Make an exact copy of every entry, leaving the pictures out.

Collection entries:
------------------------------------------------------------
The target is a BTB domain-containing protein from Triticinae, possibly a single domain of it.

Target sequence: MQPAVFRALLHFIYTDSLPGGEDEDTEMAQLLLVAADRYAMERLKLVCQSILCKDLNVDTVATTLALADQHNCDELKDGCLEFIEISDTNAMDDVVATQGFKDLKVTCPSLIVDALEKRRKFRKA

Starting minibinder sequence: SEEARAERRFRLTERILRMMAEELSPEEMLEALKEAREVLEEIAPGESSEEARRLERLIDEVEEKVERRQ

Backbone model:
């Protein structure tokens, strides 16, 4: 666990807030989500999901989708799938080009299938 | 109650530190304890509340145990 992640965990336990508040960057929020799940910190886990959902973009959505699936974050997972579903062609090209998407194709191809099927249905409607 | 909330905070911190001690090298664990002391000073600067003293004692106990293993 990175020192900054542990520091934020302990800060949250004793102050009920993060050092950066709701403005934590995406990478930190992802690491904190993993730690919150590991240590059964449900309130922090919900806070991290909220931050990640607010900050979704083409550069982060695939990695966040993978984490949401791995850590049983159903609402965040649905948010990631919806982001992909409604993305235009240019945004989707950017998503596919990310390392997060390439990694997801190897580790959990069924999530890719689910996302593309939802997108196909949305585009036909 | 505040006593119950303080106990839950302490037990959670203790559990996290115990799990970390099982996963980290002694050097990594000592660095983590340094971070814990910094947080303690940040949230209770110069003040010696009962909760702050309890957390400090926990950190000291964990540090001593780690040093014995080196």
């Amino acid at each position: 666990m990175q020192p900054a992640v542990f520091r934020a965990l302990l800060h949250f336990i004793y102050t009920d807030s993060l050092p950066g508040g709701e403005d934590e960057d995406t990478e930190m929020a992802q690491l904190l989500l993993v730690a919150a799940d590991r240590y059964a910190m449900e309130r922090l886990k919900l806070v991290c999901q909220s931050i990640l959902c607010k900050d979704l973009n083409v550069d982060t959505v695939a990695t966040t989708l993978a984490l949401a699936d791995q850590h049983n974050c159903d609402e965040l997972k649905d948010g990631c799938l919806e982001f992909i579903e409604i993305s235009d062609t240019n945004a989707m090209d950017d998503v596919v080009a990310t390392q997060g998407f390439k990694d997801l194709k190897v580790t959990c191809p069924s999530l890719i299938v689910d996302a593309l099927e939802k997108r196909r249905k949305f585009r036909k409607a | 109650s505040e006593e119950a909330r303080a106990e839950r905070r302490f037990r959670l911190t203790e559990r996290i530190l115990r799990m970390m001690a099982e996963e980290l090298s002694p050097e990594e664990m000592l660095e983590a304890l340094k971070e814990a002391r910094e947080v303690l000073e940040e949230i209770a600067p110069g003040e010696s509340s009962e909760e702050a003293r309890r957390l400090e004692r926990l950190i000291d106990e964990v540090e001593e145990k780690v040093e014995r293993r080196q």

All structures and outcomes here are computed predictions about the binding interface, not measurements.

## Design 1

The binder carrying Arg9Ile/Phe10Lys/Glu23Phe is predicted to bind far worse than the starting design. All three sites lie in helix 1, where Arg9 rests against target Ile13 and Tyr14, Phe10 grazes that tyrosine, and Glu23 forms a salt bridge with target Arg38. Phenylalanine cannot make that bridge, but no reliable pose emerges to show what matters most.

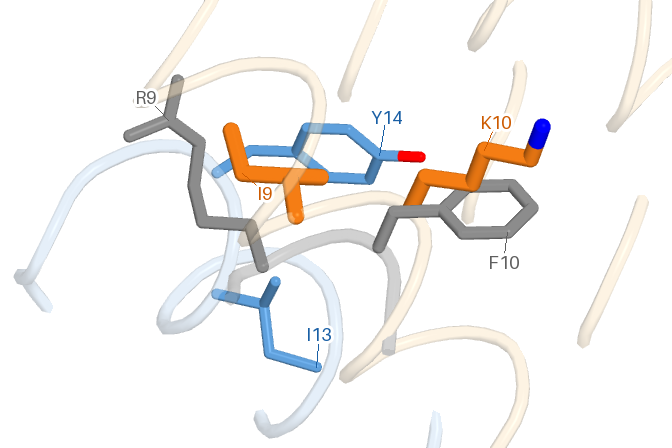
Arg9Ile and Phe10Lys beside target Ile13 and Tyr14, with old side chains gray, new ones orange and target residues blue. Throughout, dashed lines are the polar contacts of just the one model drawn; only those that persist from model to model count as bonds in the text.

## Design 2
------------------------------------------------------------
◆ **Response**:
The target is a BTB domain-containing protein from Triticinae, possibly a single domain of it.

Target sequence: MQPAVFRALLHFIYTDSLPGGEDEDTEMAQLLLVAADRYAMERLKLVCQSILCKDLNVDTVATTLALADQHNCDELKDGCLEFIEISDTNAMDDVVATQGFKDLKVTCPSLIVDALEKRRKFRKA

Starting minibinder sequence: SEEARAERRFRLTERILRMMAEELSPEEMLEALKEAREVLEEIAPGESSEEARRLERLIDEVEEKVERRQ

Backbone model:
């Protein structure tokens, strides 16, 4: 666990807030989500999901989708799938080009299938 | 109650530190304890509340145990 992640965990336990508040960057929020799940910190886990959902973009959505699936974050997972579903062609090209998407194709191809099927249905409607 | 909330905070911190001690090298664990002391000073600067003293004692106990293993 990175020192900054542990520091934020302990800060949250004793102050009920993060050092950066709701403005934590995406990478930190992802690491904190993993730690919150590991240590059964449900309130922090919900806070991290909220931050990640607010900050979704083409550069982060695939990695966040993978984490949401791995850590049983159903609402965040649905948010990631919806982001992909409604993305235009240019945004989707950017998503596919990310390392997060390439990694997801190897580790959990069924999530890719689910996302593309939802997108196909949305585009036909 | 505040006593119950303080106990839950302490037990959670203790559990996290115990799990970390099982996963980290002694050097990594000592660095983590340094971070814990910094947080303690940040949230209770110069003040010696009962909760702050309890957390400090926990950190000291964990540090001593780690040093014995080196």
């Amino acid at each position: 666990m990175q020192p900054a992640v542990f520091r934020a965990l302990l800060h949250f336990i004793y102050t009920d807030s993060l050092p950066g508040g709701e403005d934590e960057d995406t990478e930190m929020a992802q690491l904190l989500l993993v730690a919150a799940d590991r240590y059964a910190m449900e309130r922090l886990k919900l806070v991290c999901q909220s931050i990640l959902c607010k900050d979704l973009n083409v550069d982060t959505v695939a990695t966040t989708l993978a984490l949401a699936d791995q850590h049983n974050c159903d609402e965040l997972k649905d948010g990631c799938l919806e982001f992909i579903e409604i993305s235009d062609t240019n945004a989707m090209d950017d998503v596919v080009a990310t390392q997060g998407f390439k990694d997801l194709k190897v580790t959990c191809p069924s999530l890719i299938v689910d996302a593309l099927e939802k997108r196909r249905k949305f585009r036909k409607a | 109650s505040e006593e119950a909330r303080a106990e839950r905070r302490f037990r959670l911190t203790e559990r996290i530190l115990r799990m970390m001690a099982e996963e980290l090298s002694p050097e990594e664990m000592l660095e983590a304890l340094k971070e814990a002391r910094e947080v303690l000073e940040e949230i209770a600067p110069g003040e010696s509340s009962e909760e702050a003293r309890r957390l400090e004692r926990l950190i000291d106990e964990v540090e001593e145990k780690v040093e014995r293993r080196q």

All structures and outcomes here are computed predictions about the binding interface, not measurements.

## Design 1

The binder carrying Arg9Ile/Phe10Lys/Glu23Phe is predicted to bind far worse than the starting design. All three sites lie in helix 1, where Arg9 rests against target Ile13 and Tyr14, Phe10 grazes that tyrosine, and Glu23 forms a salt bridge with target Arg38. Phenylalanine cannot make that bridge, but no reliable pose emerges to show what matters most.

Arg9Ile and Phe10Lys beside target Ile13 and Tyr14, with old side chains gray, new ones orange and target residues blue. Throughout, dashed lines are the polar contacts of just the one model drawn; only those that persist from model to model count as bonds in the text.

## Design 2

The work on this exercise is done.